O Big Brother Brasil ganhou por breve tempo um concorrente de audiência: a expulsão dos seis a nove mil moradores da favela Pinheirinho, em San José Ocampo, levada a cabo por dois mil policiais, mil integrantes da guarda civil, uns 200 cachorros, e 600 cavalos. Isso antes da Rota chegar da capital.
As cenas são dantescas: casas pegando fogo, balas de borracha na cabeça, idosos com AVC jogados no pátio dum abrigo improvisado, pulseirinhas para identificar fora do abrigo os moradores da comunidade(não se sabe se nelas estava escrito "Jude"), gás jogado em gente já confinada. Não se sabe exatamente (as declarações oficiais não inspiram confiança) se houve mortes. Moradores foram impedidos de retirar seus pertences, incluídos os documentos.

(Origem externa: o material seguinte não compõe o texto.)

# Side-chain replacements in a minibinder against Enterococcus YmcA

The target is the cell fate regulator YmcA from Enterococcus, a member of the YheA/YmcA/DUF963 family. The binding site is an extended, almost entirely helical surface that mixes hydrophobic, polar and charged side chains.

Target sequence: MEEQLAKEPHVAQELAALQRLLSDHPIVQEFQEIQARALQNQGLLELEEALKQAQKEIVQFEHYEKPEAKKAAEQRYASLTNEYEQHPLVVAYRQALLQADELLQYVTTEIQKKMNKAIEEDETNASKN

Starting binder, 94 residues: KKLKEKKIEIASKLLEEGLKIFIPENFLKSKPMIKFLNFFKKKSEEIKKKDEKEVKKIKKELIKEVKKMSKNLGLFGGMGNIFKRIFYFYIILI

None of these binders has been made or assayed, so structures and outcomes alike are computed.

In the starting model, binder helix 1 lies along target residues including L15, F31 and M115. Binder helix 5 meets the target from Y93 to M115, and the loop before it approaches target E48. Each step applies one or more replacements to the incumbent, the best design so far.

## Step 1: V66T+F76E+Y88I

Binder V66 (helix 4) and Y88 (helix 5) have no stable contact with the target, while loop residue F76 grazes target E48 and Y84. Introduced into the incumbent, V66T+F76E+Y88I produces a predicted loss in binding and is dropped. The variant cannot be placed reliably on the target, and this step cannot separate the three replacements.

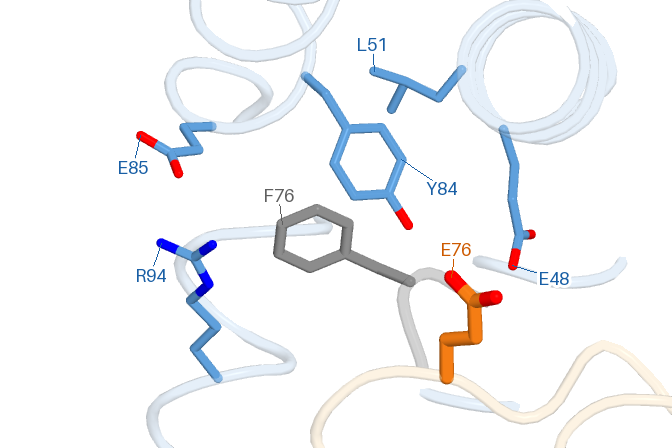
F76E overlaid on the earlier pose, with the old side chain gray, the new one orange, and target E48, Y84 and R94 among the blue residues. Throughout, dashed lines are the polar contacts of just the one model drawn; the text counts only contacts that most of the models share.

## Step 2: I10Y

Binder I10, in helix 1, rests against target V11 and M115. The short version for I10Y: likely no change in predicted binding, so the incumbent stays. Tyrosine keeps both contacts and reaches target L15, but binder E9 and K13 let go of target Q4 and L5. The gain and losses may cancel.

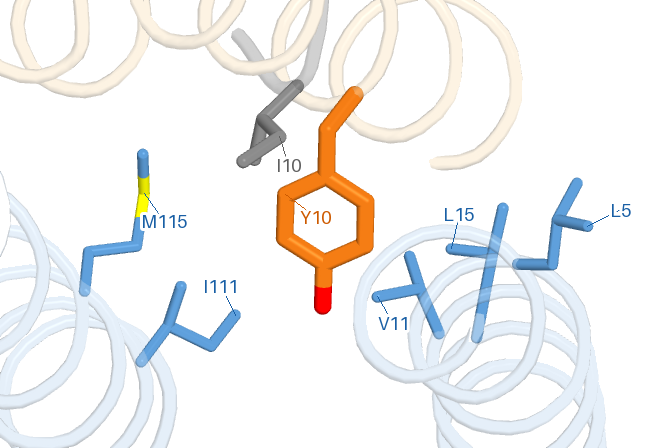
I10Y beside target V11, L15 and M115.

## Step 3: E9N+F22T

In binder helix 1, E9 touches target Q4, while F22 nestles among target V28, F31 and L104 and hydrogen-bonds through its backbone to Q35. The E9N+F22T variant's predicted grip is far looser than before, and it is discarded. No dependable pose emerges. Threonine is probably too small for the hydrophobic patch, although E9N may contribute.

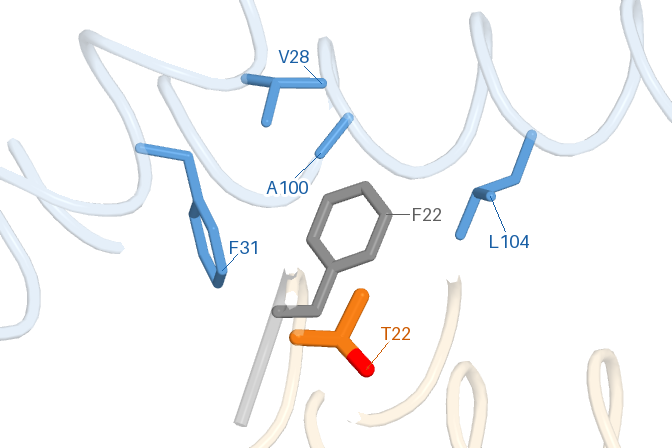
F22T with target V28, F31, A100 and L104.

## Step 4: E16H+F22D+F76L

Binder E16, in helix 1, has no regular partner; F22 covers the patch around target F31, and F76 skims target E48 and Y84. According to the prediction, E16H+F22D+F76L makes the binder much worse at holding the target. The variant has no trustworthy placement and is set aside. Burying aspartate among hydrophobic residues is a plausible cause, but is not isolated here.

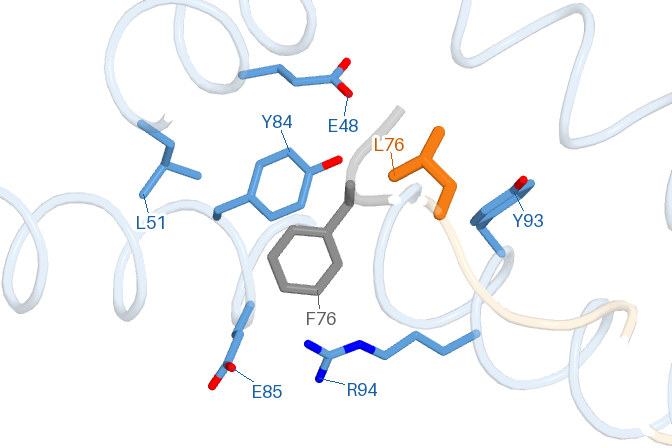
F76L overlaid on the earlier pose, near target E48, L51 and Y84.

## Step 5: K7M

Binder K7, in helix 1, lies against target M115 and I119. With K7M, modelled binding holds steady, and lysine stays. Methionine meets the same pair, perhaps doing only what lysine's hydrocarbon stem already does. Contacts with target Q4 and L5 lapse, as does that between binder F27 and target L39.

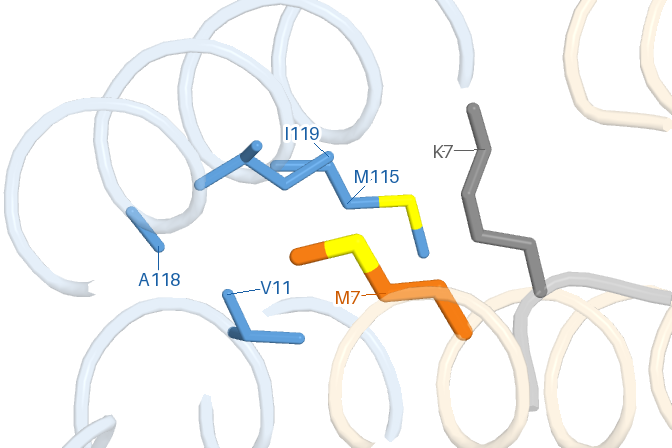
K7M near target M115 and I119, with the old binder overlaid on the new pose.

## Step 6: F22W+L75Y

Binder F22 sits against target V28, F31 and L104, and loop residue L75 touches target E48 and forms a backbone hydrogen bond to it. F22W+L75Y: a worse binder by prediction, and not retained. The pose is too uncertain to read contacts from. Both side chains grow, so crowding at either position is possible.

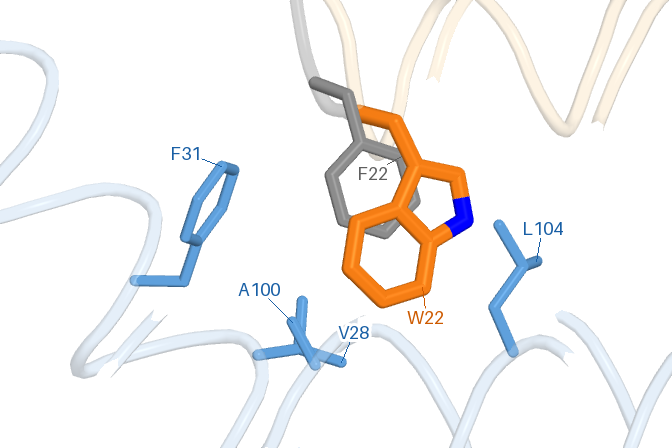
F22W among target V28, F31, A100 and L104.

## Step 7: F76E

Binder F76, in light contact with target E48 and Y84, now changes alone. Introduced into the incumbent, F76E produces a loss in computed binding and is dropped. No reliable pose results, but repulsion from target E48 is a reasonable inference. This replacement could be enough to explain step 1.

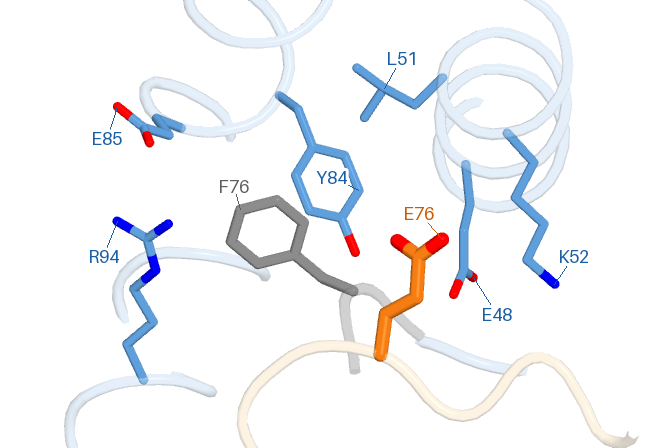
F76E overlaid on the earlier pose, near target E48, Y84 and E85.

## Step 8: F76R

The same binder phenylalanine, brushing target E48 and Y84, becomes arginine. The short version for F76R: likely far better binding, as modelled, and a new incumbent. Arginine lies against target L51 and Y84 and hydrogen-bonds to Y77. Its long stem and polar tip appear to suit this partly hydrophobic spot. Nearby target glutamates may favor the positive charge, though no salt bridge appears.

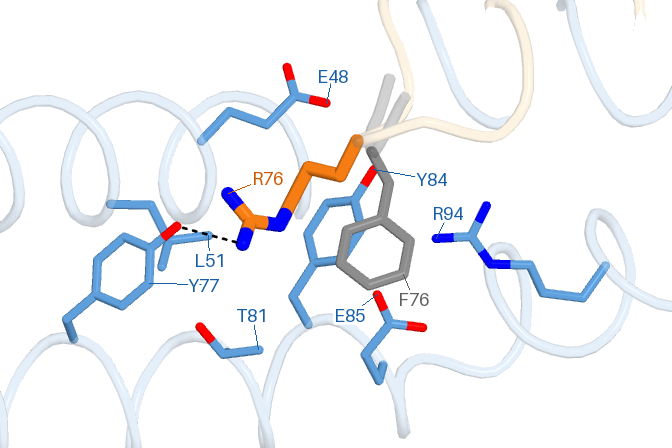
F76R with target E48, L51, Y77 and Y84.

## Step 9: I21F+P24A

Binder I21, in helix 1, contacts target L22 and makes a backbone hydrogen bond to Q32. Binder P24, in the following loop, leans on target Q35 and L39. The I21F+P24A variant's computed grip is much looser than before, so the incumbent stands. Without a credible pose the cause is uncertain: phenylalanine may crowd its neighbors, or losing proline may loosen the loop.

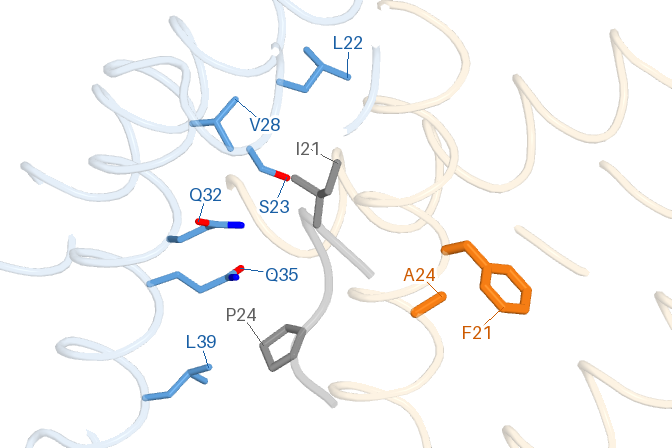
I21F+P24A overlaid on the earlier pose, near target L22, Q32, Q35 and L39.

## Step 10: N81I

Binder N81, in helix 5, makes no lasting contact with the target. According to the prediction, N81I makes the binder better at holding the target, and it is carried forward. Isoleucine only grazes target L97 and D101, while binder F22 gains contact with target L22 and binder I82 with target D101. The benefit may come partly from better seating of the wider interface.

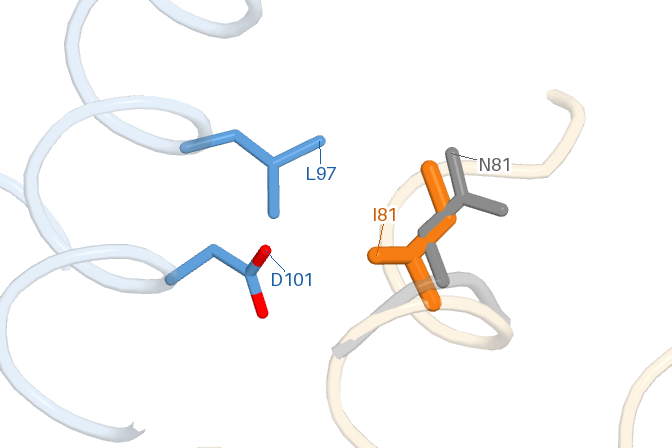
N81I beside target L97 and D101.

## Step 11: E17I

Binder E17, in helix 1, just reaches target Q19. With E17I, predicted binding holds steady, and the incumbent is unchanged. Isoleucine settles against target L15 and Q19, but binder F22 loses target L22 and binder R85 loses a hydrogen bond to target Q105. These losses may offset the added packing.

O processo foi confuso e antidemocrático: a justiça paulista determinou a desocupação sem que o caso estivesse bem explicado, a justiça federal ordenou que isso fosse sustado. O governador tomou para si a competência, que é do STJ, de entre duas ordens conflitantes escolher a que mais lhe convinha; não importa que o STJ depois tivesse confirmado a decisão - em desacordo com súmula vinculante anteriormente emitida pelo mesmo STJ sobre a questão do conflito entre a justiça federal e a estadual.
As entrelinhas são suspeitas: os beneficiários da ação de desocupação são a própria prefeitura da cidade, que ao invés de pensar em solução de moradia para os favelados incitou a xenofobia contra eles ao dizer que eram "estrangeiros," e o "investidor" (como tem sido chamado nos jornais) Naji Nahas. Este vem a ser, caso alguém pergunte, dos maiores estelionatários da história do Brasil, responsável sozinho pela quebra da Bolsa do Rio de Janeiro, que foi de metade do mercado brasileiro de ações para traço em um ano. Há indícios de que o terreno pode na verdade ser do estado, e ter sido simplesmente grilado pelo "investidor."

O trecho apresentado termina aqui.